> _DATA FOR THIS EXERCISE_
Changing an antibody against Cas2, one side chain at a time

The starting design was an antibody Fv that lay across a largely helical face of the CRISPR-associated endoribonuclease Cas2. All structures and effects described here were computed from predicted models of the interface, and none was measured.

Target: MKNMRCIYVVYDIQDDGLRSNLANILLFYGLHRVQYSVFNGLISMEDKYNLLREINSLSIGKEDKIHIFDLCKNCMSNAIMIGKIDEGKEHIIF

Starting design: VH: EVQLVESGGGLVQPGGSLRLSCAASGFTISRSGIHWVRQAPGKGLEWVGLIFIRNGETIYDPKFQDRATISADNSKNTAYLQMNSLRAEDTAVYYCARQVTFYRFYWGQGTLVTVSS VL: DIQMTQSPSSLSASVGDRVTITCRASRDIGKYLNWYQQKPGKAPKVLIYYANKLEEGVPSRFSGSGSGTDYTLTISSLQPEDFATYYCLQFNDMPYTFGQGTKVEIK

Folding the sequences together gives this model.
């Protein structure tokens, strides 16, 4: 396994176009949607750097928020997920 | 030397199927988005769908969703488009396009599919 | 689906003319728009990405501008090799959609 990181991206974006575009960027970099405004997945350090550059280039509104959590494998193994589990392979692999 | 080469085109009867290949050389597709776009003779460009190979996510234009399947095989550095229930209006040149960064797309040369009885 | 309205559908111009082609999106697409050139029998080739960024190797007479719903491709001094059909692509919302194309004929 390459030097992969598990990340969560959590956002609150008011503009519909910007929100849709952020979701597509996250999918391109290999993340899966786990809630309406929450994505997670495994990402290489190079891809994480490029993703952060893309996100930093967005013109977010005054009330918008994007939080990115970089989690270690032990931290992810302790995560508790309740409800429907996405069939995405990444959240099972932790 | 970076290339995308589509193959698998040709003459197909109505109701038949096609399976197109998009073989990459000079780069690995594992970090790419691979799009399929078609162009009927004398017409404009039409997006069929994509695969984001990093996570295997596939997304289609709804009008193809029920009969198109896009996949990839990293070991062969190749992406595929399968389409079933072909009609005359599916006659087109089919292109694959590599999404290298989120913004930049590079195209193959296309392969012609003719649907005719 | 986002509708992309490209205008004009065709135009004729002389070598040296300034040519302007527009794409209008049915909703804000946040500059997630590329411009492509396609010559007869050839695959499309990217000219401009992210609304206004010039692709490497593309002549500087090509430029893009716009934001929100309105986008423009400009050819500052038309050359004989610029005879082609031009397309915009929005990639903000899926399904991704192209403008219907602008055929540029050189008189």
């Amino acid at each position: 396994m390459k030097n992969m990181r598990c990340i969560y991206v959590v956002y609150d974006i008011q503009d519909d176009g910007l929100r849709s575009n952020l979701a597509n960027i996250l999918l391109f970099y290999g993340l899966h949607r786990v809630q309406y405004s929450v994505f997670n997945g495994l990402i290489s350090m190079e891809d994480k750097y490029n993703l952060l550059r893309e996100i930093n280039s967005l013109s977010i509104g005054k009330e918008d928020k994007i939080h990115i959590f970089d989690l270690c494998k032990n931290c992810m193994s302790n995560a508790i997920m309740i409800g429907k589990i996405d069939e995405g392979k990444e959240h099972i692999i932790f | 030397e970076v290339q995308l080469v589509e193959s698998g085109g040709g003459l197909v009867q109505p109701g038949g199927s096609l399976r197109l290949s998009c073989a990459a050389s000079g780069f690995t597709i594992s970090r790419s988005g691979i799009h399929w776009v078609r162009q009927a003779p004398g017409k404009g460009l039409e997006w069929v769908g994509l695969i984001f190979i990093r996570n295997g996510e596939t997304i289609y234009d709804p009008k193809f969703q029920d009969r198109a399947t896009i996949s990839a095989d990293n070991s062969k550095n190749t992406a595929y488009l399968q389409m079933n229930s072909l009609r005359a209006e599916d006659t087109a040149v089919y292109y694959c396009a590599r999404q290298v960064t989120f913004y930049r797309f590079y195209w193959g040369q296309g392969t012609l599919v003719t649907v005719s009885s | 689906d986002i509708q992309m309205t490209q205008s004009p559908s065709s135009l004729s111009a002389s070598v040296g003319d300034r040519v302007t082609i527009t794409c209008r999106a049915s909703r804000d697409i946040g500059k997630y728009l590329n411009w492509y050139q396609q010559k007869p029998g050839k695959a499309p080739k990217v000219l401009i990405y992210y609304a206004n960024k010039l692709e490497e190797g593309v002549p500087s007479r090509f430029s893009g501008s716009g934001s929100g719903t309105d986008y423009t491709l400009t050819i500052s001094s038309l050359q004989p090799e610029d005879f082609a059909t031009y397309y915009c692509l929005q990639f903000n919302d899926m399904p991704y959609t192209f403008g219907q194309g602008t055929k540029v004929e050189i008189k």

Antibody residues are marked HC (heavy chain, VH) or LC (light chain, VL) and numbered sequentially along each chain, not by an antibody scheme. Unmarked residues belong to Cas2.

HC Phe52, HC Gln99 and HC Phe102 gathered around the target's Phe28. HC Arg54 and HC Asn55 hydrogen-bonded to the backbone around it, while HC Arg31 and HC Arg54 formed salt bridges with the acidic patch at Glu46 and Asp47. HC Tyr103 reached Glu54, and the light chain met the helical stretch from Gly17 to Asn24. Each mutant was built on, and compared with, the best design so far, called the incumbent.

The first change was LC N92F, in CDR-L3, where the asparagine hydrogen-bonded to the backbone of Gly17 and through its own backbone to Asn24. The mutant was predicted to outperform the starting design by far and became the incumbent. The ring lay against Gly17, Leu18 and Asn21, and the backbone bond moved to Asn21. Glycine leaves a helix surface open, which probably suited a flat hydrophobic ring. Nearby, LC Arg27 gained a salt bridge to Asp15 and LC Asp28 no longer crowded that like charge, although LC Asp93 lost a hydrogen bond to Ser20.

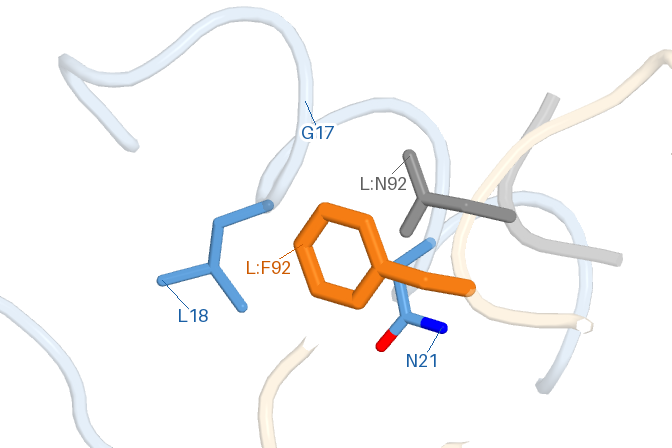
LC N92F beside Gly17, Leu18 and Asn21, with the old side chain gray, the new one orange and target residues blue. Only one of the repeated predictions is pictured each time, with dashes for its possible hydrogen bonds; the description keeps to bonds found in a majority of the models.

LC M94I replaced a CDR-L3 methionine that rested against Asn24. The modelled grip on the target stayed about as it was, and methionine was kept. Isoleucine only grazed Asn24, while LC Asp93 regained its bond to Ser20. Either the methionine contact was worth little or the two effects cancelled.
==
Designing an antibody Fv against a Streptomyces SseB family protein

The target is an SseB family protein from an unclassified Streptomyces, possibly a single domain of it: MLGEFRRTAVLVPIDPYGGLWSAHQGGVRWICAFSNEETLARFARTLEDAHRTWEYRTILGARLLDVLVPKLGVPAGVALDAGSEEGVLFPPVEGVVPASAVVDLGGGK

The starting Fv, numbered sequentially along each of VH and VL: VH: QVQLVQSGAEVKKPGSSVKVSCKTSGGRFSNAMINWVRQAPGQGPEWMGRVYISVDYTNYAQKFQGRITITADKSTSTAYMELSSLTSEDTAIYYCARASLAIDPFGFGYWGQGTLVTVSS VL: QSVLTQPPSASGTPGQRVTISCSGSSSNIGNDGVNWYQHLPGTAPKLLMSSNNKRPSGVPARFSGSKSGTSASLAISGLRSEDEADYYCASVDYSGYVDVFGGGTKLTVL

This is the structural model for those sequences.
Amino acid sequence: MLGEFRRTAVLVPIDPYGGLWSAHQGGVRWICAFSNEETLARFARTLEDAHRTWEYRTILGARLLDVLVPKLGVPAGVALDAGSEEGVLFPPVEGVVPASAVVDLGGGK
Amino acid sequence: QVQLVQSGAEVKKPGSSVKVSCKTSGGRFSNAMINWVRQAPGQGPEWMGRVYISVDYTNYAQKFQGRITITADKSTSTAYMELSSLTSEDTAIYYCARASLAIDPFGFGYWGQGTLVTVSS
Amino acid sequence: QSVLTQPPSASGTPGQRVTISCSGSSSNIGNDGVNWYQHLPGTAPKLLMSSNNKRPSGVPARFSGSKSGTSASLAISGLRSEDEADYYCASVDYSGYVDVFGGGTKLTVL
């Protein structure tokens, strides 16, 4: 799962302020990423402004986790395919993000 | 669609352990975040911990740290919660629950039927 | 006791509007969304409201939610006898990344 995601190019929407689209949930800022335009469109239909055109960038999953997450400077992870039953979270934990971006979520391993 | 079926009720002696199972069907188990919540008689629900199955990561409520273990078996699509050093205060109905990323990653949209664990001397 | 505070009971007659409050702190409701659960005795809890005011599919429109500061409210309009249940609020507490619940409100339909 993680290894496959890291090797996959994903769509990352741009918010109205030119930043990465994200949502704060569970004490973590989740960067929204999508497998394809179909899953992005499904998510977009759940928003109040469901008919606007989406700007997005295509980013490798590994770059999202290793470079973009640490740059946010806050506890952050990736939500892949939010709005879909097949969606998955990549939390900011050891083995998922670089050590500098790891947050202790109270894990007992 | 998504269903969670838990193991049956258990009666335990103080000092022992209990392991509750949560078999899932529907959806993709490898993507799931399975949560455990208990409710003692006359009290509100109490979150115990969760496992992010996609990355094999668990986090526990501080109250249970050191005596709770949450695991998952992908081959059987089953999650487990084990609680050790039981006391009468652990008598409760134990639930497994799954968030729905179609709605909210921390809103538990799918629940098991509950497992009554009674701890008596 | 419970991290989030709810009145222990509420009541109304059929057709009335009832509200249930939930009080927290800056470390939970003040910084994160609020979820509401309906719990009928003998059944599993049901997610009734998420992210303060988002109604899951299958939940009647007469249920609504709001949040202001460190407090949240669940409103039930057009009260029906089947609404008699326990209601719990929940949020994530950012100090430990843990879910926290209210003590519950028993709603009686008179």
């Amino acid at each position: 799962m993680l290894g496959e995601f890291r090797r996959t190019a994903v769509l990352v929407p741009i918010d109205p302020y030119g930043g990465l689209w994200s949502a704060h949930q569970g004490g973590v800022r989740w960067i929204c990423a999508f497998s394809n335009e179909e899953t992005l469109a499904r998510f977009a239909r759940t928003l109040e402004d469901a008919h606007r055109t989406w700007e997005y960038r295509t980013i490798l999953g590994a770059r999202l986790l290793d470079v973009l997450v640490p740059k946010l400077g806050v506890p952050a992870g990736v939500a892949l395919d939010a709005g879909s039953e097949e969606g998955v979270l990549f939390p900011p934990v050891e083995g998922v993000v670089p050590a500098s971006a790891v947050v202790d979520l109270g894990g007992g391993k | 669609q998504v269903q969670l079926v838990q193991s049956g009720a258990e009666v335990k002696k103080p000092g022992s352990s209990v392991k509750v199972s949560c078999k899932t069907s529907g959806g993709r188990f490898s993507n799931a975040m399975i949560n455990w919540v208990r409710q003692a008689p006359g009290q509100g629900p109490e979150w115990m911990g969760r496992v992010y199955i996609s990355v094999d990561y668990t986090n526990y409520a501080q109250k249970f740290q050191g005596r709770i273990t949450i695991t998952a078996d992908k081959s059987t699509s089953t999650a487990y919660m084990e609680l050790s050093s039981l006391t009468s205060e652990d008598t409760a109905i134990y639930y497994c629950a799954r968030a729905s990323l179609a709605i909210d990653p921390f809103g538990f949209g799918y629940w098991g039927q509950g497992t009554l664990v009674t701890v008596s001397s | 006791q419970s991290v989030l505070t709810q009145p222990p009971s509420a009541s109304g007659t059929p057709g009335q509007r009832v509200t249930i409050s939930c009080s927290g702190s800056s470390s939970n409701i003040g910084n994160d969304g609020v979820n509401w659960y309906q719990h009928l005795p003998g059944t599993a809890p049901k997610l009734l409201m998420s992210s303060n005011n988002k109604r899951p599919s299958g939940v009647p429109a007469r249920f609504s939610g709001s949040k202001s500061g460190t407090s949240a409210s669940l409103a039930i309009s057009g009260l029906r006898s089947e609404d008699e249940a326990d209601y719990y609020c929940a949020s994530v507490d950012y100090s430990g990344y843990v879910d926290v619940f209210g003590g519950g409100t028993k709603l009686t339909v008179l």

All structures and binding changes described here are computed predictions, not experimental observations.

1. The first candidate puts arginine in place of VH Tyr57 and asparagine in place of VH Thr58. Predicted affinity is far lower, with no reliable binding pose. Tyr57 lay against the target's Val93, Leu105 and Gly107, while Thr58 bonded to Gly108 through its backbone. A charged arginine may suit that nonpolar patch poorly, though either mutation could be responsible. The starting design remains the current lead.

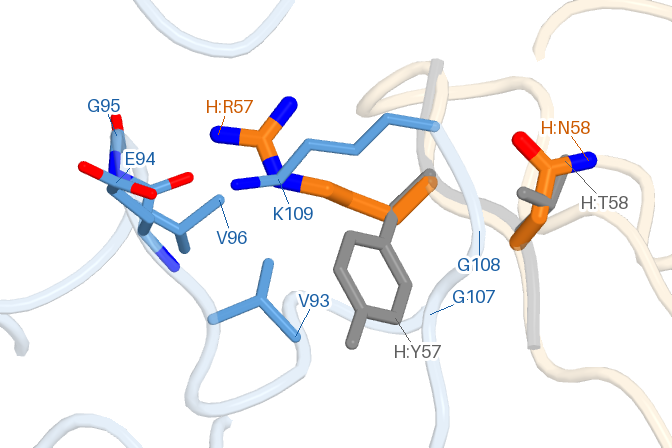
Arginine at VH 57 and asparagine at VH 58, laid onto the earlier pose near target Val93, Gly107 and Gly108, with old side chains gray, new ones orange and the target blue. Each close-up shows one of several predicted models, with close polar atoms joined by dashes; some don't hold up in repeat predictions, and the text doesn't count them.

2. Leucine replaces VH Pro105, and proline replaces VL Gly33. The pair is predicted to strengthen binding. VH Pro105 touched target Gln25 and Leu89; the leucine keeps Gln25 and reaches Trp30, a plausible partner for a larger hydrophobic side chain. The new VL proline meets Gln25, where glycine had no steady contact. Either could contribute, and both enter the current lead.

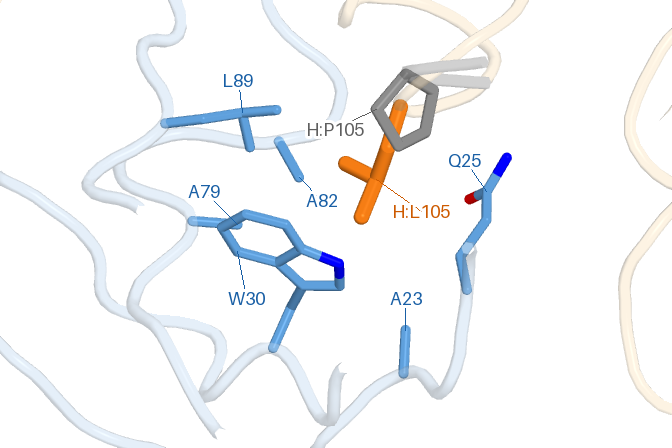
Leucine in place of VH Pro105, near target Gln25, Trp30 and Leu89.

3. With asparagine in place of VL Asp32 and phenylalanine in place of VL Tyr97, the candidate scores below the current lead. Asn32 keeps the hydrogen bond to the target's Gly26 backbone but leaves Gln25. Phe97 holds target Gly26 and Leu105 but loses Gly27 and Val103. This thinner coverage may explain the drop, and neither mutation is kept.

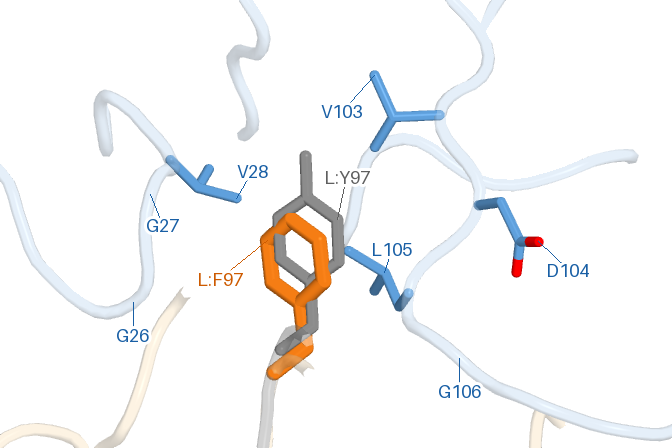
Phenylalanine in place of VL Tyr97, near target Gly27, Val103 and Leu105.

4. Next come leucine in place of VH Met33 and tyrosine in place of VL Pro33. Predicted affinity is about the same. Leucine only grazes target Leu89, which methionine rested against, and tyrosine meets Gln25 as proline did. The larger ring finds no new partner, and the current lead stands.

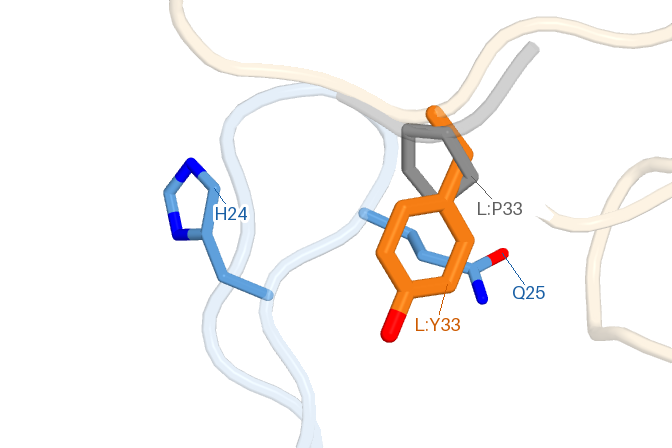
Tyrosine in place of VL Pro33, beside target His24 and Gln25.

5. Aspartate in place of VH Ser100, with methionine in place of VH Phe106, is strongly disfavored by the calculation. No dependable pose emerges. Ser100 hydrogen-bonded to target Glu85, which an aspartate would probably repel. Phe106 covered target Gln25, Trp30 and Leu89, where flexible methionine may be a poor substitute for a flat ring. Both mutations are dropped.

> _WHAT YOU ARE ASKED TO DO_
Return a word-for-word copy of the lines above from the one holding "Changing an antibody" through the one holding "Folding the sequences", with both of them included and nothing besides.

> _ANSWER FOR THE TASK_
Changing an antibody against Cas2, one side chain at a time

The starting design was an antibody Fv that lay across a largely helical face of the CRISPR-associated endoribonuclease Cas2. All structures and effects described here were computed from predicted models of the interface, and none was measured.

Target: MKNMRCIYVVYDIQDDGLRSNLANILLFYGLHRVQYSVFNGLISMEDKYNLLREINSLSIGKEDKIHIFDLCKNCMSNAIMIGKIDEGKEHIIF

Starting design: VH: EVQLVESGGGLVQPGGSLRLSCAASGFTISRSGIHWVRQAPGKGLEWVGLIFIRNGETIYDPKFQDRATISADNSKNTAYLQMNSLRAEDTAVYYCARQVTFYRFYWGQGTLVTVSS VL: DIQMTQSPSSLSASVGDRVTITCRASRDIGKYLNWYQQKPGKAPKVLIYYANKLEEGVPSRFSGSGSGTDYTLTISSLQPEDFATYYCLQFNDMPYTFGQGTKVEIK

Folding the sequences together gives this model.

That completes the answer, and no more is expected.